WHAT YOU ARE ASKED TO DO - Word for word, restate all of the entries.

╭─ DATA

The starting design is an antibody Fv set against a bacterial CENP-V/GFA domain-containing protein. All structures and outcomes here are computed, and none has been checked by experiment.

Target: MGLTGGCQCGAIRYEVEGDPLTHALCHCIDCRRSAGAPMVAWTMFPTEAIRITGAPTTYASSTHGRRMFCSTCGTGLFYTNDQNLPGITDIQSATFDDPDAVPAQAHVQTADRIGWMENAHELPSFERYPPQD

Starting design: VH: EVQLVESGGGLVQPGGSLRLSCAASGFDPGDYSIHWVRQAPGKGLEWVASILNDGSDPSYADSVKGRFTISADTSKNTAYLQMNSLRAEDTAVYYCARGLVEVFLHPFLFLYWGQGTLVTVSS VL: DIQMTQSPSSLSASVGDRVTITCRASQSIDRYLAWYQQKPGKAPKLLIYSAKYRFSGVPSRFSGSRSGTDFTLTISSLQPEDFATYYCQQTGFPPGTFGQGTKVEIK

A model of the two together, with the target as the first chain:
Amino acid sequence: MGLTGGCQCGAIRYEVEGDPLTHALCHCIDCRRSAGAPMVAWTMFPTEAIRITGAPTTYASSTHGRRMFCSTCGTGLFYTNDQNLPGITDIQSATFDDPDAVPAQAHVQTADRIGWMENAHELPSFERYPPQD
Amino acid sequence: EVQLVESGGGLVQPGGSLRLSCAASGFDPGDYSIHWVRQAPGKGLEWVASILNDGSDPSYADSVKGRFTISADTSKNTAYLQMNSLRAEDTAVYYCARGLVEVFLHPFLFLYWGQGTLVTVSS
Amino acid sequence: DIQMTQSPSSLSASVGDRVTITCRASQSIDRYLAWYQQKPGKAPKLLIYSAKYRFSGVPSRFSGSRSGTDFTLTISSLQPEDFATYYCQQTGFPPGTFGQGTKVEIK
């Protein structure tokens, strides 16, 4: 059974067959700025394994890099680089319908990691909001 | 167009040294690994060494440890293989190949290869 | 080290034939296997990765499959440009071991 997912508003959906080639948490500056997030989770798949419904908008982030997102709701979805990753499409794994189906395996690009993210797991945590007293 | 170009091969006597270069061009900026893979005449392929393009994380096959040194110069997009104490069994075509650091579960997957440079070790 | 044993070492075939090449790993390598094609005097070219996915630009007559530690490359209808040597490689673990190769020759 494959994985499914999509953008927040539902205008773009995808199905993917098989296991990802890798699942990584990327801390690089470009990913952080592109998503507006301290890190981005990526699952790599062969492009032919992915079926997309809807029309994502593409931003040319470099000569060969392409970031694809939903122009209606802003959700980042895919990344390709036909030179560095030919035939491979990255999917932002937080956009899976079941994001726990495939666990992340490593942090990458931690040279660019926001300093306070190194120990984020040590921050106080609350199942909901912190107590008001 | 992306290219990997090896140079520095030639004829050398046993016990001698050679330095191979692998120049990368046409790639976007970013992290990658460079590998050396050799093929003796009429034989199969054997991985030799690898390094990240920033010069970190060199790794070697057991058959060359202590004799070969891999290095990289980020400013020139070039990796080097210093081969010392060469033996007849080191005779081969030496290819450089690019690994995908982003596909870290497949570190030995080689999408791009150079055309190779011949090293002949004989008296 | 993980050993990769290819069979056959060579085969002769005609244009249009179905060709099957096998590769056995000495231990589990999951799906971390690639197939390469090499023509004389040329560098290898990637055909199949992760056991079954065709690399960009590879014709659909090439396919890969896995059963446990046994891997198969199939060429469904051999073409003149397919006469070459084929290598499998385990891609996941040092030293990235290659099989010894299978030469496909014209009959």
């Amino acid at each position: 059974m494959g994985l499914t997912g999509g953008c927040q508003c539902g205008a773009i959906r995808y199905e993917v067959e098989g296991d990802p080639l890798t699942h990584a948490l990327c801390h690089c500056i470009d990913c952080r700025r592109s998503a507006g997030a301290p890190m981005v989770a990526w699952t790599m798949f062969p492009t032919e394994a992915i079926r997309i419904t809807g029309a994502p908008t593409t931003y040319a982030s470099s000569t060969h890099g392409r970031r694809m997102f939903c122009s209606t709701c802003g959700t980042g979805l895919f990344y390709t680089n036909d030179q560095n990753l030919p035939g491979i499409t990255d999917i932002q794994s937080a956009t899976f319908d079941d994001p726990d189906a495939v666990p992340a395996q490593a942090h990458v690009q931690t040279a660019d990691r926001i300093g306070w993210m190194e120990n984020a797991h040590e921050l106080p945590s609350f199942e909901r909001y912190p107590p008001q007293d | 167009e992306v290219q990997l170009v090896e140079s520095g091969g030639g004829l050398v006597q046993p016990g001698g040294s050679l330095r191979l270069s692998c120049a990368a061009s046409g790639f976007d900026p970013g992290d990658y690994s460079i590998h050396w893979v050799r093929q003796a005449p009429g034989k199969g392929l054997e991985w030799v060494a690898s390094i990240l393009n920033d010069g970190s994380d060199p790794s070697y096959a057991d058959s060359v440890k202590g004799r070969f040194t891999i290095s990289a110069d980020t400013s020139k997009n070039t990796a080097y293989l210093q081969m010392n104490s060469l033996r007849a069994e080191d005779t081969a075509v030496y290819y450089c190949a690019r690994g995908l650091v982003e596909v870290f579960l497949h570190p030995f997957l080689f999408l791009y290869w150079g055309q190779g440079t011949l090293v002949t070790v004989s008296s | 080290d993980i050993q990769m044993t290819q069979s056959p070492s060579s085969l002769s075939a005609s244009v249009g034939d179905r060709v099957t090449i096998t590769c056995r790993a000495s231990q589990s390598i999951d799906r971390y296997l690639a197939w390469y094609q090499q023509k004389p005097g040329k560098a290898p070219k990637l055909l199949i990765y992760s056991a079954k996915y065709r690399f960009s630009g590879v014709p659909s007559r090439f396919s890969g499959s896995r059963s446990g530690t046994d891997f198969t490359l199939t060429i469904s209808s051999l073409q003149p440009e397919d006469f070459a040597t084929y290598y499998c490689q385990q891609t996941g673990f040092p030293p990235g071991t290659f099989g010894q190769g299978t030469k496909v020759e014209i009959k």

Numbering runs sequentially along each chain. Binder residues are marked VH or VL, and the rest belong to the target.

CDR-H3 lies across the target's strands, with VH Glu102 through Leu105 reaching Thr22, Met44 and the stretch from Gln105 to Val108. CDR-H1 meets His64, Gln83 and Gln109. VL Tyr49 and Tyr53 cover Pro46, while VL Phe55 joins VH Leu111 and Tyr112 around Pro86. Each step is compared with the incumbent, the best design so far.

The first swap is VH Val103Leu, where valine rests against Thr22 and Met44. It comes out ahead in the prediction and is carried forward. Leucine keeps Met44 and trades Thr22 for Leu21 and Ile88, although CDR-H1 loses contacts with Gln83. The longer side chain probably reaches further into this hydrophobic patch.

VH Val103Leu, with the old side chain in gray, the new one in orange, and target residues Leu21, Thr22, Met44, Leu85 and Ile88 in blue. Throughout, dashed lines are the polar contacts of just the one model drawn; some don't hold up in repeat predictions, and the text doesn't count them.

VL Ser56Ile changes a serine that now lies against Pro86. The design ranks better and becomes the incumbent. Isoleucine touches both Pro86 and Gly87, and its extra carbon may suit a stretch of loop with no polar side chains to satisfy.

╰─

TASK SOLUTION -
The starting design is an antibody Fv set against a bacterial CENP-V/GFA domain-containing protein. All structures and outcomes here are computed, and none has been checked by experiment.

Target: MGLTGGCQCGAIRYEVEGDPLTHALCHCIDCRRSAGAPMVAWTMFPTEAIRITGAPTTYASSTHGRRMFCSTCGTGLFYTNDQNLPGITDIQSATFDDPDAVPAQAHVQTADRIGWMENAHELPSFERYPPQD

Starting design: VH: EVQLVESGGGLVQPGGSLRLSCAASGFDPGDYSIHWVRQAPGKGLEWVASILNDGSDPSYADSVKGRFTISADTSKNTAYLQMNSLRAEDTAVYYCARGLVEVFLHPFLFLYWGQGTLVTVSS VL: DIQMTQSPSSLSASVGDRVTITCRASQSIDRYLAWYQQKPGKAPKLLIYSAKYRFSGVPSRFSGSRSGTDFTLTISSLQPEDFATYYCQQTGFPPGTFGQGTKVEIK

A model of the two together, with the target as the first chain:
Amino acid sequence: MGLTGGCQCGAIRYEVEGDPLTHALCHCIDCRRSAGAPMVAWTMFPTEAIRITGAPTTYASSTHGRRMFCSTCGTGLFYTNDQNLPGITDIQSATFDDPDAVPAQAHVQTADRIGWMENAHELPSFERYPPQD
Amino acid sequence: EVQLVESGGGLVQPGGSLRLSCAASGFDPGDYSIHWVRQAPGKGLEWVASILNDGSDPSYADSVKGRFTISADTSKNTAYLQMNSLRAEDTAVYYCARGLVEVFLHPFLFLYWGQGTLVTVSS
Amino acid sequence: DIQMTQSPSSLSASVGDRVTITCRASQSIDRYLAWYQQKPGKAPKLLIYSAKYRFSGVPSRFSGSRSGTDFTLTISSLQPEDFATYYCQQTGFPPGTFGQGTKVEIK
């Protein structure tokens, strides 16, 4: 059974067959700025394994890099680089319908990691909001 | 167009040294690994060494440890293989190949290869 | 080290034939296997990765499959440009071991 997912508003959906080639948490500056997030989770798949419904908008982030997102709701979805990753499409794994189906395996690009993210797991945590007293 | 170009091969006597270069061009900026893979005449392929393009994380096959040194110069997009104490069994075509650091579960997957440079070790 | 044993070492075939090449790993390598094609005097070219996915630009007559530690490359209808040597490689673990190769020759 494959994985499914999509953008927040539902205008773009995808199905993917098989296991990802890798699942990584990327801390690089470009990913952080592109998503507006301290890190981005990526699952790599062969492009032919992915079926997309809807029309994502593409931003040319470099000569060969392409970031694809939903122009209606802003959700980042895919990344390709036909030179560095030919035939491979990255999917932002937080956009899976079941994001726990495939666990992340490593942090990458931690040279660019926001300093306070190194120990984020040590921050106080609350199942909901912190107590008001 | 992306290219990997090896140079520095030639004829050398046993016990001698050679330095191979692998120049990368046409790639976007970013992290990658460079590998050396050799093929003796009429034989199969054997991985030799690898390094990240920033010069970190060199790794070697057991058959060359202590004799070969891999290095990289980020400013020139070039990796080097210093081969010392060469033996007849080191005779081969030496290819450089690019690994995908982003596909870290497949570190030995080689999408791009150079055309190779011949090293002949004989008296 | 993980050993990769290819069979056959060579085969002769005609244009249009179905060709099957096998590769056995000495231990589990999951799906971390690639197939390469090499023509004389040329560098290898990637055909199949992760056991079954065709690399960009590879014709659909090439396919890969896995059963446990046994891997198969199939060429469904051999073409003149397919006469070459084929290598499998385990891609996941040092030293990235290659099989010894299978030469496909014209009959």
């Amino acid at each position: 059974m494959g994985l499914t997912g999509g953008c927040q508003c539902g205008a773009i959906r995808y199905e993917v067959e098989g296991d990802p080639l890798t699942h990584a948490l990327c801390h690089c500056i470009d990913c952080r700025r592109s998503a507006g997030a301290p890190m981005v989770a990526w699952t790599m798949f062969p492009t032919e394994a992915i079926r997309i419904t809807g029309a994502p908008t593409t931003y040319a982030s470099s000569t060969h890099g392409r970031r694809m997102f939903c122009s209606t709701c802003g959700t980042g979805l895919f990344y390709t680089n036909d030179q560095n990753l030919p035939g491979i499409t990255d999917i932002q794994s937080a956009t899976f319908d079941d994001p726990d189906a495939v666990p992340a395996q490593a942090h990458v690009q931690t040279a660019d990691r926001i300093g306070w993210m190194e120990n984020a797991h040590e921050l106080p945590s609350f199942e909901r909001y912190p107590p008001q007293d | 167009e992306v290219q990997l170009v090896e140079s520095g091969g030639g004829l050398v006597q046993p016990g001698g040294s050679l330095r191979l270069s692998c120049a990368a061009s046409g790639f976007d900026p970013g992290d990658y690994s460079i590998h050396w893979v050799r093929q003796a005449p009429g034989k199969g392929l054997e991985w030799v060494a690898s390094i990240l393009n920033d010069g970190s994380d060199p790794s070697y096959a057991d058959s060359v440890k202590g004799r070969f040194t891999i290095s990289a110069d980020t400013s020139k997009n070039t990796a080097y293989l210093q081969m010392n104490s060469l033996r007849a069994e080191d005779t081969a075509v030496y290819y450089c190949a690019r690994g995908l650091v982003e596909v870290f579960l497949h570190p030995f997957l080689f999408l791009y290869w150079g055309q190779g440079t011949l090293v002949t070790v004989s008296s | 080290d993980i050993q990769m044993t290819q069979s056959p070492s060579s085969l002769s075939a005609s244009v249009g034939d179905r060709v099957t090449i096998t590769c056995r790993a000495s231990q589990s390598i999951d799906r971390y296997l690639a197939w390469y094609q090499q023509k004389p005097g040329k560098a290898p070219k990637l055909l199949i990765y992760s056991a079954k996915y065709r690399f960009s630009g590879v014709p659909s007559r090439f396919s890969g499959s896995r059963s446990g530690t046994d891997f198969t490359l199939t060429i469904s209808s051999l073409q003149p440009e397919d006469f070459a040597t084929y290598y499998c490689q385990q891609t996941g673990f040092p030293p990235g071991t290659f099989g010894q190769g299978t030469k496909v020759e014209i009959k």

Numbering runs sequentially along each chain. Binder residues are marked VH or VL, and the rest belong to the target.

CDR-H3 lies across the target's strands, with VH Glu102 through Leu105 reaching Thr22, Met44 and the stretch from Gln105 to Val108. CDR-H1 meets His64, Gln83 and Gln109. VL Tyr49 and Tyr53 cover Pro46, while VL Phe55 joins VH Leu111 and Tyr112 around Pro86. Each step is compared with the incumbent, the best design so far.

The first swap is VH Val103Leu, where valine rests against Thr22 and Met44. It comes out ahead in the prediction and is carried forward. Leucine keeps Met44 and trades Thr22 for Leu21 and Ile88, although CDR-H1 loses contacts with Gln83. The longer side chain probably reaches further into this hydrophobic patch.

VH Val103Leu, with the old side chain in gray, the new one in orange, and target residues Leu21, Thr22, Met44, Leu85 and Ile88 in blue. Throughout, dashed lines are the polar contacts of just the one model drawn; some don't hold up in repeat predictions, and the text doesn't count them.

VL Ser56Ile changes a serine that now lies against Pro86. The design ranks better and becomes the incumbent. Isoleucine touches both Pro86 and Gly87, and its extra carbon may suit a stretch of loop with no polar side chains to satisfy.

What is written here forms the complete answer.